**Material shown:**
::::::::

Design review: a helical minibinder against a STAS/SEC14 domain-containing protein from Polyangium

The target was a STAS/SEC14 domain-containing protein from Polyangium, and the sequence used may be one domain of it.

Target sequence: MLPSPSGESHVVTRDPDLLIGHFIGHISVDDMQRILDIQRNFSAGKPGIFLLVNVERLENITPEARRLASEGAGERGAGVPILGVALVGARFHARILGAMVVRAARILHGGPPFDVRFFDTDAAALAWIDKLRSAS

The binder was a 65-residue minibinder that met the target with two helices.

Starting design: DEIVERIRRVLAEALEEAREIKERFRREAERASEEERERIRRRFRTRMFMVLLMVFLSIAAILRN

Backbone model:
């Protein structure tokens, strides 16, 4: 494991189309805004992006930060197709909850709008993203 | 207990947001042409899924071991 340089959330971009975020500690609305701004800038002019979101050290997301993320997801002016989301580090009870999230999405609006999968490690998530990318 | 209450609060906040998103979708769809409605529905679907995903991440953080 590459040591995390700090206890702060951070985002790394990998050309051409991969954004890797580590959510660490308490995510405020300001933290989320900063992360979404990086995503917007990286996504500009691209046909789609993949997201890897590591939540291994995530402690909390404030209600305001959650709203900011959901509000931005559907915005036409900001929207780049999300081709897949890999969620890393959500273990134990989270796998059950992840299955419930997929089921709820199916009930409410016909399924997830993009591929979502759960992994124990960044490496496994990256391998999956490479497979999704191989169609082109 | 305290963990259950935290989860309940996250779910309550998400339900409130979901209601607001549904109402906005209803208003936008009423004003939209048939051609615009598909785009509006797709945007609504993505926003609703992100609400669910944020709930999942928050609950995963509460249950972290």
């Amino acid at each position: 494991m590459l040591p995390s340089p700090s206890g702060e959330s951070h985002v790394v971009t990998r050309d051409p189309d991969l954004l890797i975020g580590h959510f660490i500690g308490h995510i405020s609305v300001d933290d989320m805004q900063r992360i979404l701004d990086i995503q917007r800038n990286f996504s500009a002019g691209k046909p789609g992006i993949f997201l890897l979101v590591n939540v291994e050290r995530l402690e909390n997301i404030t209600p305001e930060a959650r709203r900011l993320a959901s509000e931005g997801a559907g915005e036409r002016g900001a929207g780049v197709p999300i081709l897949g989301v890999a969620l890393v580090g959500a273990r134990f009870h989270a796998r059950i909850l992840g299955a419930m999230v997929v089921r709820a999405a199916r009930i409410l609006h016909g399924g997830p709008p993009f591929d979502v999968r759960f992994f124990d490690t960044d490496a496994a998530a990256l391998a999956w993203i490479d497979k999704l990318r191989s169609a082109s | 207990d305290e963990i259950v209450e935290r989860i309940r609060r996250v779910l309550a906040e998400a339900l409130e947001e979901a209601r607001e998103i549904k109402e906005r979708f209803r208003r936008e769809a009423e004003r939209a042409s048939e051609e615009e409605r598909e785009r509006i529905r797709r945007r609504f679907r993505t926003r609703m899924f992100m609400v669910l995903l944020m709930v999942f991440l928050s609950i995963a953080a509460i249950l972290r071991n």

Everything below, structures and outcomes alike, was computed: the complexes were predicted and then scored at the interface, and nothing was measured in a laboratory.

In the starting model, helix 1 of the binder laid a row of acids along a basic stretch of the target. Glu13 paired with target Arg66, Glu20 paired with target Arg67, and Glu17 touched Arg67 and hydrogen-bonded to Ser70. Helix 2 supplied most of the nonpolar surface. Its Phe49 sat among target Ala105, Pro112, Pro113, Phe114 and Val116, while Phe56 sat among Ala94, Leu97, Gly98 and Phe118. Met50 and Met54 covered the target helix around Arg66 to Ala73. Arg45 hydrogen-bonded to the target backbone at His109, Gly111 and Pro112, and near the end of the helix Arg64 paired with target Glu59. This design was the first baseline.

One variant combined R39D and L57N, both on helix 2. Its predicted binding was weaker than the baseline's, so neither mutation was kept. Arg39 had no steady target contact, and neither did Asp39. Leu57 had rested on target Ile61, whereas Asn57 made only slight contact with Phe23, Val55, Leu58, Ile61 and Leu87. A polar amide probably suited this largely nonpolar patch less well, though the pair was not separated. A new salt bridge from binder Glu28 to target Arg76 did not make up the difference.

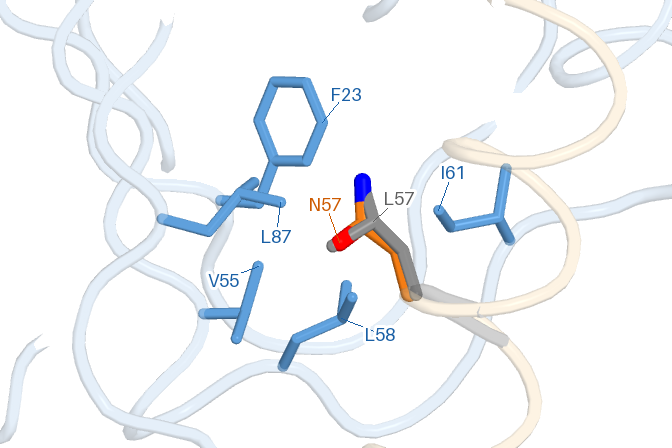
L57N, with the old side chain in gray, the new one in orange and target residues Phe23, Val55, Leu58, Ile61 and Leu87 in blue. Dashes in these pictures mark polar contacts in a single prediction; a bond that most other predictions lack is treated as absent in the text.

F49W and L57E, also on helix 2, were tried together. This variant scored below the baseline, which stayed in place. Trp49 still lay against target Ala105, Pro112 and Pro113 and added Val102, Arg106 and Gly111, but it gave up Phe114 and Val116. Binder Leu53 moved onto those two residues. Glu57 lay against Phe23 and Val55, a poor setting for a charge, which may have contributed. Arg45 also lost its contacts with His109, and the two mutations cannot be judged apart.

::::::::

**What needs to be done:** Looking only at the entries, count the lines that contain the word "sequence", then state that count and nothing else.

**Final answer:** 2